沈骊珠将身后的话音听得清清楚楚,只觉得心中更是一片冷寒。
“不是想出门吗?怎么到了门口又不出去了?还是我陪着,让你不好做你要做的事了?”
“难不成今日夫人还跟谢世子约好了吧?若是如此,要不然我叫人跟谢世子说一声?”
“总不好让人一直等着夫人,你说是不是?”
霍骁追到沈骊珠身边,又故意开口说道。
他话音落定之时,沈骊珠应声站定。
霍骁轻笑一声,正要补充,却被沈骊珠狠狠扇了一巴掌。
“你自己贱,别把我想得跟你一样。
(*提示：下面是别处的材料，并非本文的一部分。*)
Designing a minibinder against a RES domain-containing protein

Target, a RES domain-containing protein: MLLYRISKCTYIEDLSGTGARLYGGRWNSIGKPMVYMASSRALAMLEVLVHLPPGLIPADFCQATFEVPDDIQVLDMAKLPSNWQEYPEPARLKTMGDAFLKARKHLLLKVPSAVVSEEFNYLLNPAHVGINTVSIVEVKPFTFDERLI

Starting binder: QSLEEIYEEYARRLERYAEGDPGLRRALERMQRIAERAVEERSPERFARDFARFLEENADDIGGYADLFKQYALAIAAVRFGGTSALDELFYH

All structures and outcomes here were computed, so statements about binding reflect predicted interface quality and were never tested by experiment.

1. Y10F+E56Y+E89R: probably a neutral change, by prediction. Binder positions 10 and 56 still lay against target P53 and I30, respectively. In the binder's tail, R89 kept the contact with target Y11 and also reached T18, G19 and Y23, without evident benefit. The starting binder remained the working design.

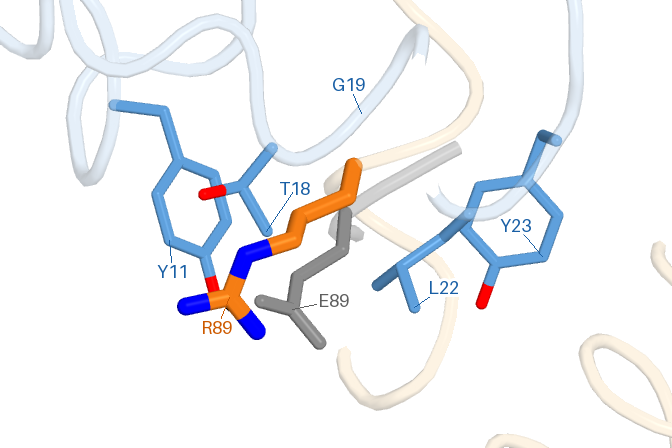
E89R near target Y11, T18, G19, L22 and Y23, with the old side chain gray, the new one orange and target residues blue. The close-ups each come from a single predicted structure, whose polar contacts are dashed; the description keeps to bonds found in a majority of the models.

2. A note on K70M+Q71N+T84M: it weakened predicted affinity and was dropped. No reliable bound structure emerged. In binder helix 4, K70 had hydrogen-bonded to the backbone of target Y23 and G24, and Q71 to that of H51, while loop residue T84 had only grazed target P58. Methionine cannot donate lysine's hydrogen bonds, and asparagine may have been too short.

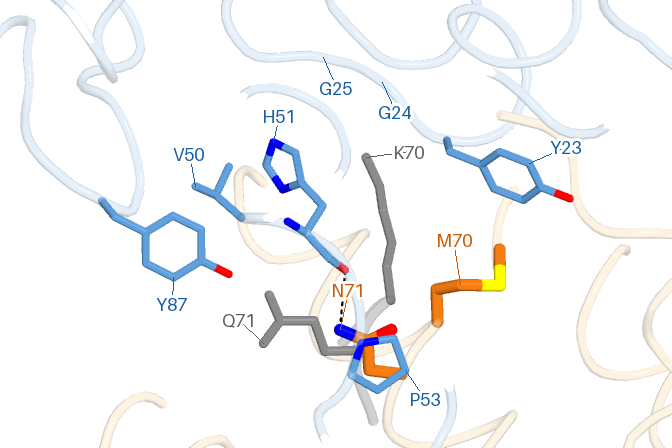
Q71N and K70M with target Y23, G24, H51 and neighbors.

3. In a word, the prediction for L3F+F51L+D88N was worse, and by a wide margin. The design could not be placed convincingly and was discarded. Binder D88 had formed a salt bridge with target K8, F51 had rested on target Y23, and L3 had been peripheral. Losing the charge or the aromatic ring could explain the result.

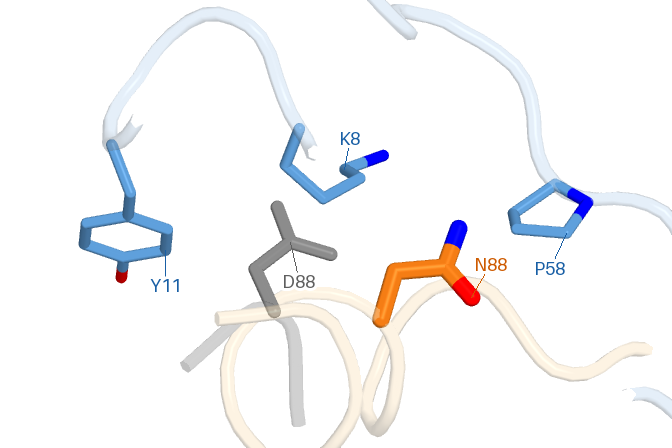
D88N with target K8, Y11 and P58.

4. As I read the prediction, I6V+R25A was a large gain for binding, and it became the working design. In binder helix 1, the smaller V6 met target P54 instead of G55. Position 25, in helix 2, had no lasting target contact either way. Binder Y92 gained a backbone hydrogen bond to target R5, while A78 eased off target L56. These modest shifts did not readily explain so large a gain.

”她冷声厉喝,“将椿棠的身契给我。”
霍骁站着没动,他缓缓抬手抚上被打的地方,舌尖抵了抵腮帮,眼神微微暗下。
“你我都是一家人,椿棠的身契在侯府,还是在你手中,有什么区别?”
他阴恻恻笑着,眼神轻轻落到沈骊珠身上,“只要夫人乖乖留在侯府,椿棠自然一直都是你的丫鬟。”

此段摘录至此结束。